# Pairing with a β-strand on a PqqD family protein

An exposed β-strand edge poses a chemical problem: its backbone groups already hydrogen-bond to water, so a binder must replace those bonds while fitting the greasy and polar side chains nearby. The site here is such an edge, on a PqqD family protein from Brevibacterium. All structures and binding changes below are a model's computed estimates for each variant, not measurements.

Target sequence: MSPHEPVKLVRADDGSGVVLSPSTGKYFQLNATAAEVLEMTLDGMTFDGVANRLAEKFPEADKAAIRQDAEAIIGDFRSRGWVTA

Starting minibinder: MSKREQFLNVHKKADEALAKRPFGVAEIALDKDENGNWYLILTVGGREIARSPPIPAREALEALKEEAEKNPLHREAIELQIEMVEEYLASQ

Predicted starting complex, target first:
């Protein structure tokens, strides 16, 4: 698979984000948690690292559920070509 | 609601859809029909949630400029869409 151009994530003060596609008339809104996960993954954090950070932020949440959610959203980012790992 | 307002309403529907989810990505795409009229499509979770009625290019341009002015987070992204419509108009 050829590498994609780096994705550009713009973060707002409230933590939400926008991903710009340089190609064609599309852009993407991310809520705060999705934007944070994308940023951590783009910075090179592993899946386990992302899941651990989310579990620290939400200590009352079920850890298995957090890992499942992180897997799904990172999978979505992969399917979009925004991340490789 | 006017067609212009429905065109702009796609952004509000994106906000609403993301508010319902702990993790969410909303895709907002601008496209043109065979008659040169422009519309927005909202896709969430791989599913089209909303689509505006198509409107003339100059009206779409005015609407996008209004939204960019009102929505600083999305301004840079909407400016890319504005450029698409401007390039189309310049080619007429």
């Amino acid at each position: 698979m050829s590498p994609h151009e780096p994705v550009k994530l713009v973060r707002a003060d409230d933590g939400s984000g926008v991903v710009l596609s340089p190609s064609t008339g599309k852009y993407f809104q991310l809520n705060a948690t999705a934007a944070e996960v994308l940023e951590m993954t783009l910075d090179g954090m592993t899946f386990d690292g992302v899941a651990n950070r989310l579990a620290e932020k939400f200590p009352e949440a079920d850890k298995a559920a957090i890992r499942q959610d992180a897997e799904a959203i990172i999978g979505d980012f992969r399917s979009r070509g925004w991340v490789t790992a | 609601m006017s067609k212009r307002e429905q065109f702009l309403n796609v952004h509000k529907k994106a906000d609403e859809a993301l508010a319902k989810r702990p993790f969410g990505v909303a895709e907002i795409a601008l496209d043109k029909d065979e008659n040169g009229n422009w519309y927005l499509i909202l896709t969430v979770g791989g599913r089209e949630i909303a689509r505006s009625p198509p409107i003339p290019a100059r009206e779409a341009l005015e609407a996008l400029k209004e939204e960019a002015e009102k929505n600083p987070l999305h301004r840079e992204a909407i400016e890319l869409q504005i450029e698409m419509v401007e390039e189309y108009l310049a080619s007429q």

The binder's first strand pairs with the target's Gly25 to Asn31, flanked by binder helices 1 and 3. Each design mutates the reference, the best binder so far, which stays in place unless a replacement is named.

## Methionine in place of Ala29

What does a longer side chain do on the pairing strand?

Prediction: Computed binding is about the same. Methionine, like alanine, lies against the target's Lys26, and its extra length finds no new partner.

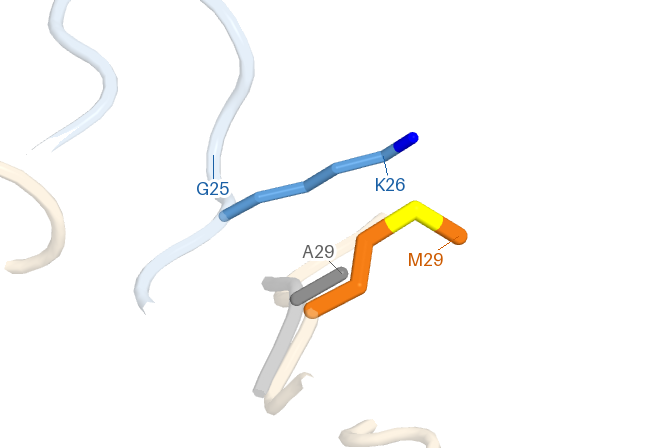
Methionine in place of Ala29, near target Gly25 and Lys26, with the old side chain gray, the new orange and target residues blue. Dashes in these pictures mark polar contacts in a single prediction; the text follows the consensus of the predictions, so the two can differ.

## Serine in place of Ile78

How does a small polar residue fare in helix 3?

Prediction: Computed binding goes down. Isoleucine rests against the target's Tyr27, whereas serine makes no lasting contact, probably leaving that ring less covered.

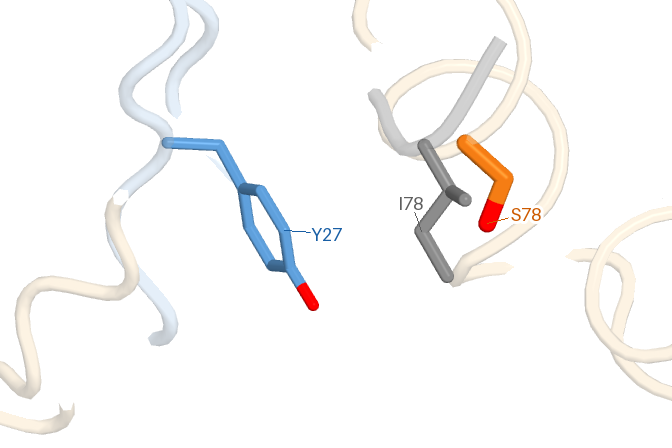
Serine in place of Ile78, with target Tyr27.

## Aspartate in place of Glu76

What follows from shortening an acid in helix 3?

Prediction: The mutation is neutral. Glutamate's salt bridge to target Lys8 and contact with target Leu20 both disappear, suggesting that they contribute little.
------------------------
■ **What you have to do**
Every line from the one with "Prediction: Computed binding goes" through the last line of the material gets printed exactly, and nothing more. Omit the pictures.

■ **Task output**
Prediction: Computed binding goes down. Isoleucine rests against the target's Tyr27, whereas serine makes no lasting contact, probably leaving that ring less covered.

Serine in place of Ile78, with target Tyr27.

## Aspartate in place of Glu76

What follows from shortening an acid in helix 3?

Prediction: The mutation is neutral. Glutamate's salt bridge to target Lys8 and contact with target Leu20 both disappear, suggesting that they contribute little.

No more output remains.